## PROBLEM:
Beginning with the line that holds "Phenylalanine 112 (gray, old)" in the data below, give again every line through the one that holds "Folding the sequences", exactly as written.
EXCERPTED RECORDS section start
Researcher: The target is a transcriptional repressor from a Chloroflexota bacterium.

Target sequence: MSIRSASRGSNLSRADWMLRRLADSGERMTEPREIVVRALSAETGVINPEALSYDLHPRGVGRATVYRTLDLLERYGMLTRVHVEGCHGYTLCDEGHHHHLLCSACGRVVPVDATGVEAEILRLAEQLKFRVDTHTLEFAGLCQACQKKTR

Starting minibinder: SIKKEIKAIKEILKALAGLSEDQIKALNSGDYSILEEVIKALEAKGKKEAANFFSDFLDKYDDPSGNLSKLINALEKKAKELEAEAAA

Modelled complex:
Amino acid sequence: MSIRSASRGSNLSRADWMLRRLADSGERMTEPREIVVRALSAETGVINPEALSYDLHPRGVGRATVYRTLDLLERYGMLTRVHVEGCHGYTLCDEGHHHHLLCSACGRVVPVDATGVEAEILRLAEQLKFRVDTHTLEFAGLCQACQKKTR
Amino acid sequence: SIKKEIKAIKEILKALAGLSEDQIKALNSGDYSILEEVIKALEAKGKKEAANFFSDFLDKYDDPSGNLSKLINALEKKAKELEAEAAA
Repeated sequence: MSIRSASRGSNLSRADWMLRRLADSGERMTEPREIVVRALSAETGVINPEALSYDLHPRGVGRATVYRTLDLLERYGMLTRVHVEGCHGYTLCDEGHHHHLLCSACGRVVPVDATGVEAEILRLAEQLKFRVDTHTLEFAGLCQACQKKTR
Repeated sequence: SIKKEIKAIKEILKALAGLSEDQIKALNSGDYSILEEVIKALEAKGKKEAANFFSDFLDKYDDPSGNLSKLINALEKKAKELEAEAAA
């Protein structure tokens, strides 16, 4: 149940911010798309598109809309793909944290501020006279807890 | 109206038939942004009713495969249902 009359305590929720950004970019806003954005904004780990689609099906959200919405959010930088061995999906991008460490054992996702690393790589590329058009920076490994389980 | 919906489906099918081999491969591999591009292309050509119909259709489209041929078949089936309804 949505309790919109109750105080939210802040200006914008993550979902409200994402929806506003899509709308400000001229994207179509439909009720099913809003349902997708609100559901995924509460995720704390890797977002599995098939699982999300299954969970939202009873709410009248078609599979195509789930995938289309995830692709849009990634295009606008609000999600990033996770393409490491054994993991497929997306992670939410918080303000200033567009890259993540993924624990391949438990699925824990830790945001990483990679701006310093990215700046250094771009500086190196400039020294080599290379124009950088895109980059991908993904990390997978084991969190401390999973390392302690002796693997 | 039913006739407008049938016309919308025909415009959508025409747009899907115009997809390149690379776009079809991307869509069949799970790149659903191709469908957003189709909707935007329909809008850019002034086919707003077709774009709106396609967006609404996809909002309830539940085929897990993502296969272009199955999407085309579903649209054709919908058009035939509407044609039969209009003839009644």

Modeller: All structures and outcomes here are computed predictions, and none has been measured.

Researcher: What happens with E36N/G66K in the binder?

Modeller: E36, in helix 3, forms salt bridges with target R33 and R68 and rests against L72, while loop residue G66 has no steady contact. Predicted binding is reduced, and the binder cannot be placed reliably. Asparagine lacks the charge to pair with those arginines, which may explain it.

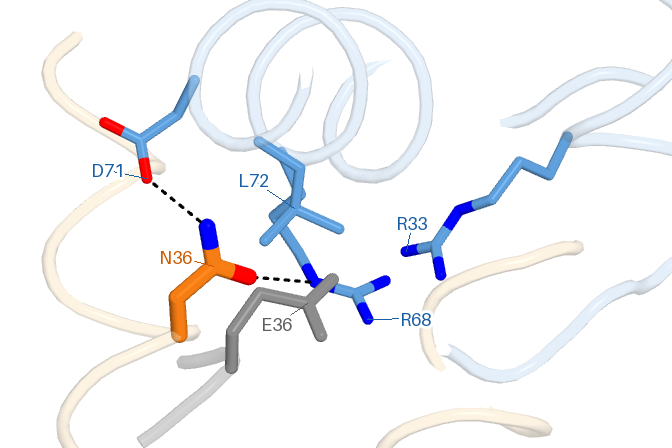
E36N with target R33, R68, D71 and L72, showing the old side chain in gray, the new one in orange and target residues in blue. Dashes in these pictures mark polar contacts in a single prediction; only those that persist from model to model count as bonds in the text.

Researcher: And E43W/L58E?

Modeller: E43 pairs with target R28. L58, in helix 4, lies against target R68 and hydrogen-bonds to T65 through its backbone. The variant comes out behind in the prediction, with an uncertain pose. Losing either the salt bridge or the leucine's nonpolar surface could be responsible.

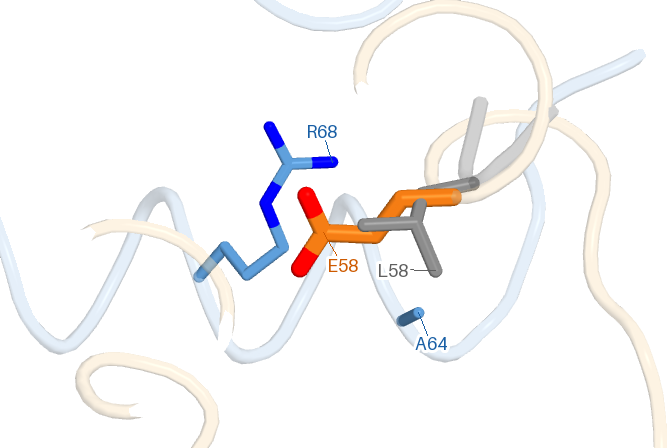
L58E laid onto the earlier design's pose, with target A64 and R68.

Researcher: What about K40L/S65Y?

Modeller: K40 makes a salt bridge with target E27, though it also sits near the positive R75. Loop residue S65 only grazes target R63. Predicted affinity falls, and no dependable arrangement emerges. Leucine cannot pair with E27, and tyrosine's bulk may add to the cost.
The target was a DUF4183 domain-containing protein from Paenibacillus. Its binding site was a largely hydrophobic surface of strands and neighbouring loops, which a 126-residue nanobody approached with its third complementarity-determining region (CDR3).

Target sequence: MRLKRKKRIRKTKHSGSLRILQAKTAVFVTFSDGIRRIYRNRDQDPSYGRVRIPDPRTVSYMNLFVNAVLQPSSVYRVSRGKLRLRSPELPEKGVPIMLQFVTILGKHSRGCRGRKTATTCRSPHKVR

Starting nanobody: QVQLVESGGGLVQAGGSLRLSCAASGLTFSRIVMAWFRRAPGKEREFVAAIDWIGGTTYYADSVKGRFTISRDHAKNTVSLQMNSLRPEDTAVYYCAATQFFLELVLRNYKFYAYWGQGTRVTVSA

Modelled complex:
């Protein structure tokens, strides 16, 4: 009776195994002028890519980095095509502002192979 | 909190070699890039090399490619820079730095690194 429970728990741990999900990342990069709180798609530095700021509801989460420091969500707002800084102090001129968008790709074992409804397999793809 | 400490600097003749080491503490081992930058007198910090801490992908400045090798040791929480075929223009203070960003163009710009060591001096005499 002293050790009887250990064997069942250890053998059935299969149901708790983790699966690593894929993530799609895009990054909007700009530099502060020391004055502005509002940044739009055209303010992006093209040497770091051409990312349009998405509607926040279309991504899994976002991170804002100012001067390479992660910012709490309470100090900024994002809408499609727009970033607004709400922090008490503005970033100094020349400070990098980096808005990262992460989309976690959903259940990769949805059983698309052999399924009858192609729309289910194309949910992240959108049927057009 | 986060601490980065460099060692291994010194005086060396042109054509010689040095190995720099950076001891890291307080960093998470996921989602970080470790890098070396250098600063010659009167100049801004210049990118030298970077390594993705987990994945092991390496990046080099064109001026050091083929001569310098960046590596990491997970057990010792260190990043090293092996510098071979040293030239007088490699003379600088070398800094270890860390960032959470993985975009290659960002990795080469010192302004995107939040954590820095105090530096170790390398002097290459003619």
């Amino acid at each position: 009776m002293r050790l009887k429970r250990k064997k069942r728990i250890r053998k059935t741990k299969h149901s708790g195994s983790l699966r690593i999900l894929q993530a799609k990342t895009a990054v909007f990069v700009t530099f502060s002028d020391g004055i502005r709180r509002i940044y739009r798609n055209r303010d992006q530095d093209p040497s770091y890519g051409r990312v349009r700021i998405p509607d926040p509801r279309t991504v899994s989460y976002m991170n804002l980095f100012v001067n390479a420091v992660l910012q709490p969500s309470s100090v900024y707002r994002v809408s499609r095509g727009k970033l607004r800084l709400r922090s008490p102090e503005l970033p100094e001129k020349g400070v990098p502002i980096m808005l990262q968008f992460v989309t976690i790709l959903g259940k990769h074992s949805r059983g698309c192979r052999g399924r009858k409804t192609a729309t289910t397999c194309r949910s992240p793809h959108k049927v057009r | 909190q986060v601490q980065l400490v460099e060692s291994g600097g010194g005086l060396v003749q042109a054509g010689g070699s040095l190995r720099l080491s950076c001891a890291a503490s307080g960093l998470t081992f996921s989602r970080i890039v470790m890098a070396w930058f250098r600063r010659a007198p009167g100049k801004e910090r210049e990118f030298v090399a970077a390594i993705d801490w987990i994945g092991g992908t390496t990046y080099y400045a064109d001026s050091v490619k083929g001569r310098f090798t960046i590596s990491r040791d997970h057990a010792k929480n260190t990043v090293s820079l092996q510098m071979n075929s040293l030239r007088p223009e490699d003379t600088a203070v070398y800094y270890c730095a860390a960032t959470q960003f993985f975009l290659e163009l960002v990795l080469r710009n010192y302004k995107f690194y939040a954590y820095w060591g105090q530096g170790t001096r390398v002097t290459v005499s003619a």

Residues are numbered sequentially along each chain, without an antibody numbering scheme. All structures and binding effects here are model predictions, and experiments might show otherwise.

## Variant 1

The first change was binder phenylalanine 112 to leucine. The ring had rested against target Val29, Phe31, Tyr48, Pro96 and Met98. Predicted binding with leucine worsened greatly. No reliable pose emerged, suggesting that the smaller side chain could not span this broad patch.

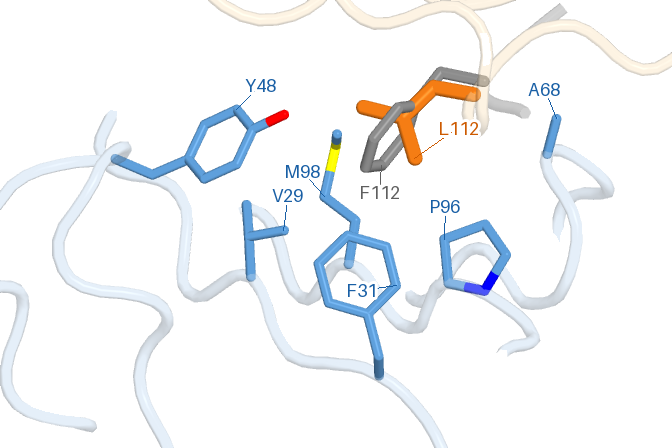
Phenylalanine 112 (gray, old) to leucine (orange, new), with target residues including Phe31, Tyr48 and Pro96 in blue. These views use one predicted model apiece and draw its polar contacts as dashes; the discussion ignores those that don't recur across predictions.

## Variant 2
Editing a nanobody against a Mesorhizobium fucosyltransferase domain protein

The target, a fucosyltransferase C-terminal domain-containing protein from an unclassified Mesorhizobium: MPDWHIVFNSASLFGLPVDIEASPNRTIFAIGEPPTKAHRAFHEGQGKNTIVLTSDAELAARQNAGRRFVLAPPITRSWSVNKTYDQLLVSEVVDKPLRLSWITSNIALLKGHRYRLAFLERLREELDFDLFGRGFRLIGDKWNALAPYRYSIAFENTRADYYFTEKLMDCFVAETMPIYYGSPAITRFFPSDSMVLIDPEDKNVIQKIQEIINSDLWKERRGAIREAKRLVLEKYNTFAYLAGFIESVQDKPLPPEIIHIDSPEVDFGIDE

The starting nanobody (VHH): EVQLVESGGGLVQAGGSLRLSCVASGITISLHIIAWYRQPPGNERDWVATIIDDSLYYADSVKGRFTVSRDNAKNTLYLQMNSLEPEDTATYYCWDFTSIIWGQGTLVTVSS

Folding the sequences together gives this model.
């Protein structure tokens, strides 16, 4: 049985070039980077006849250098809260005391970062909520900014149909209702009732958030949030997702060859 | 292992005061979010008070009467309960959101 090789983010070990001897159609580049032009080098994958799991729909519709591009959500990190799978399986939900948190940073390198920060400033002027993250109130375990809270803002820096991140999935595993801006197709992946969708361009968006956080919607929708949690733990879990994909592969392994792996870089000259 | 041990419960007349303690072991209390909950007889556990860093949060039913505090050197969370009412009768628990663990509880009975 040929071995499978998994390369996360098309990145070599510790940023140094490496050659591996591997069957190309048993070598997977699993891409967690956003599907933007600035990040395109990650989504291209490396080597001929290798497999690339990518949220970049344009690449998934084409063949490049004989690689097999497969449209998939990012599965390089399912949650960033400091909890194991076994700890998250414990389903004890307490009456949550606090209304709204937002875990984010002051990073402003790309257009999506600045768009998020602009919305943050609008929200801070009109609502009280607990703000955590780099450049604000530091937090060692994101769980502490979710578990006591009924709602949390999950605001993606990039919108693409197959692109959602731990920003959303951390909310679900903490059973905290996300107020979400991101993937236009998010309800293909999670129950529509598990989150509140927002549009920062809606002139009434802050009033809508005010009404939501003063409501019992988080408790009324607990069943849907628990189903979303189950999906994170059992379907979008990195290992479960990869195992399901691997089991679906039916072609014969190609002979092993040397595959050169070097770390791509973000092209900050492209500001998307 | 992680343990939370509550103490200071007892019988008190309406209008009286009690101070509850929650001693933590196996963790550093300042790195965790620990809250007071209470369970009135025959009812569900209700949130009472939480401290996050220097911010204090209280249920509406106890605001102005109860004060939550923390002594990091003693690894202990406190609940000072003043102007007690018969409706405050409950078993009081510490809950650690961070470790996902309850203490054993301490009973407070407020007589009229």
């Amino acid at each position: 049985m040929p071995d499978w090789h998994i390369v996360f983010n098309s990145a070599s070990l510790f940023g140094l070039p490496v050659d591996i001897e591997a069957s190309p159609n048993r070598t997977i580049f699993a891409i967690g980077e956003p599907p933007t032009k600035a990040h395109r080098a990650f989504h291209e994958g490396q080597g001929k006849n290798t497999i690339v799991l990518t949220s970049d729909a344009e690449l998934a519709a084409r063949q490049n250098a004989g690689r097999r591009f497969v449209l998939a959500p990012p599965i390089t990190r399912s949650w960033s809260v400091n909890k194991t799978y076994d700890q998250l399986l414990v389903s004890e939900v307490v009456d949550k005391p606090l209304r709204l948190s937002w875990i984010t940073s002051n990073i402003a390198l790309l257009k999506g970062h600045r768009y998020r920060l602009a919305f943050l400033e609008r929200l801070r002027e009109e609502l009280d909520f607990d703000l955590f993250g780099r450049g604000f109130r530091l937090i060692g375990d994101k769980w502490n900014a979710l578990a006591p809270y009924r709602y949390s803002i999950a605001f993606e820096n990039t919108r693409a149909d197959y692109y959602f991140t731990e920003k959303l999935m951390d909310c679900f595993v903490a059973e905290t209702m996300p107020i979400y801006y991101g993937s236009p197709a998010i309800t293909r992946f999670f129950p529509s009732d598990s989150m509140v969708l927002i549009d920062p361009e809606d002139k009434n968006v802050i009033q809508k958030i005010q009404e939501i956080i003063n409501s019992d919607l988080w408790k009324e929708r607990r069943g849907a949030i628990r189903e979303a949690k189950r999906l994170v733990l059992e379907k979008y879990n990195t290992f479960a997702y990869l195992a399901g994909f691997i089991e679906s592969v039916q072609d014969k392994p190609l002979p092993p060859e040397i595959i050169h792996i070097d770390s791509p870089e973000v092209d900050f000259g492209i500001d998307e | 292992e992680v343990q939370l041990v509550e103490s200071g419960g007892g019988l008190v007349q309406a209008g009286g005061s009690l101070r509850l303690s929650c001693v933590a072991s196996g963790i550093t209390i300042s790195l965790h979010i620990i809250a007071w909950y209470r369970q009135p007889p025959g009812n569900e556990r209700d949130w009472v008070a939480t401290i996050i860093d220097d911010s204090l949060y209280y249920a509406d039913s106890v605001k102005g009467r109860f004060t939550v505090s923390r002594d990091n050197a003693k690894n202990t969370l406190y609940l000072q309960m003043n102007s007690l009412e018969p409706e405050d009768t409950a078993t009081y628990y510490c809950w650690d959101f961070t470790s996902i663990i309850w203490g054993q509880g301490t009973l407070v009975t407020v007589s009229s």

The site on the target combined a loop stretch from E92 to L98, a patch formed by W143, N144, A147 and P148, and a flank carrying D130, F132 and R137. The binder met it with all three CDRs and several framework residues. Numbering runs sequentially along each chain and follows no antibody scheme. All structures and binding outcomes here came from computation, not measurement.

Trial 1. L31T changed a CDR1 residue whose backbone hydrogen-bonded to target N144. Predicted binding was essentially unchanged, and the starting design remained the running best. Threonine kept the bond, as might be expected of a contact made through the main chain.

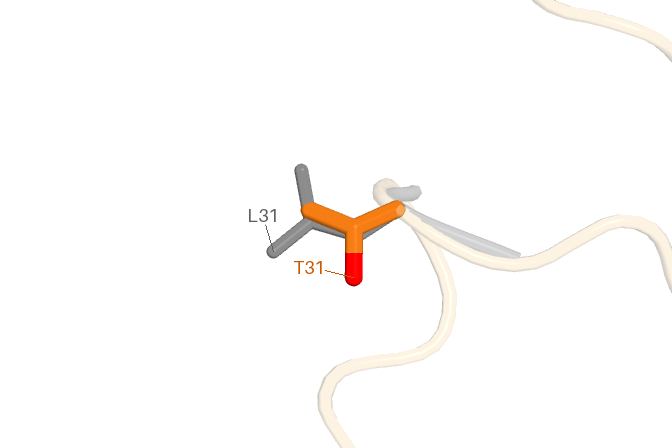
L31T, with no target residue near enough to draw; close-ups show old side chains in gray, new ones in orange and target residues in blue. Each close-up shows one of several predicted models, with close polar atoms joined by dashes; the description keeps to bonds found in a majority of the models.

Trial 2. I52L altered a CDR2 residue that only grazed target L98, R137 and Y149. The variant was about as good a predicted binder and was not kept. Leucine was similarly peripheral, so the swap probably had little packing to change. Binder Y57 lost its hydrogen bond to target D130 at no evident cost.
EXCERPTED RECORDS section end
## ANSWER TO THE EXERCISE:
Phenylalanine 112 (gray, old) to leucine (orange, new), with target residues including Phe31, Tyr48 and Pro96 in blue. These views use one predicted model apiece and draw its polar contacts as dashes; the discussion ignores those that don't recur across predictions.

## Variant 2
Editing a nanobody against a Mesorhizobium fucosyltransferase domain protein

The target, a fucosyltransferase C-terminal domain-containing protein from an unclassified Mesorhizobium: MPDWHIVFNSASLFGLPVDIEASPNRTIFAIGEPPTKAHRAFHEGQGKNTIVLTSDAELAARQNAGRRFVLAPPITRSWSVNKTYDQLLVSEVVDKPLRLSWITSNIALLKGHRYRLAFLERLREELDFDLFGRGFRLIGDKWNALAPYRYSIAFENTRADYYFTEKLMDCFVAETMPIYYGSPAITRFFPSDSMVLIDPEDKNVIQKIQEIINSDLWKERRGAIREAKRLVLEKYNTFAYLAGFIESVQDKPLPPEIIHIDSPEVDFGIDE

The starting nanobody (VHH): EVQLVESGGGLVQAGGSLRLSCVASGITISLHIIAWYRQPPGNERDWVATIIDDSLYYADSVKGRFTVSRDNAKNTLYLQMNSLEPEDTATYYCWDFTSIIWGQGTLVTVSS

Folding the sequences together gives this model.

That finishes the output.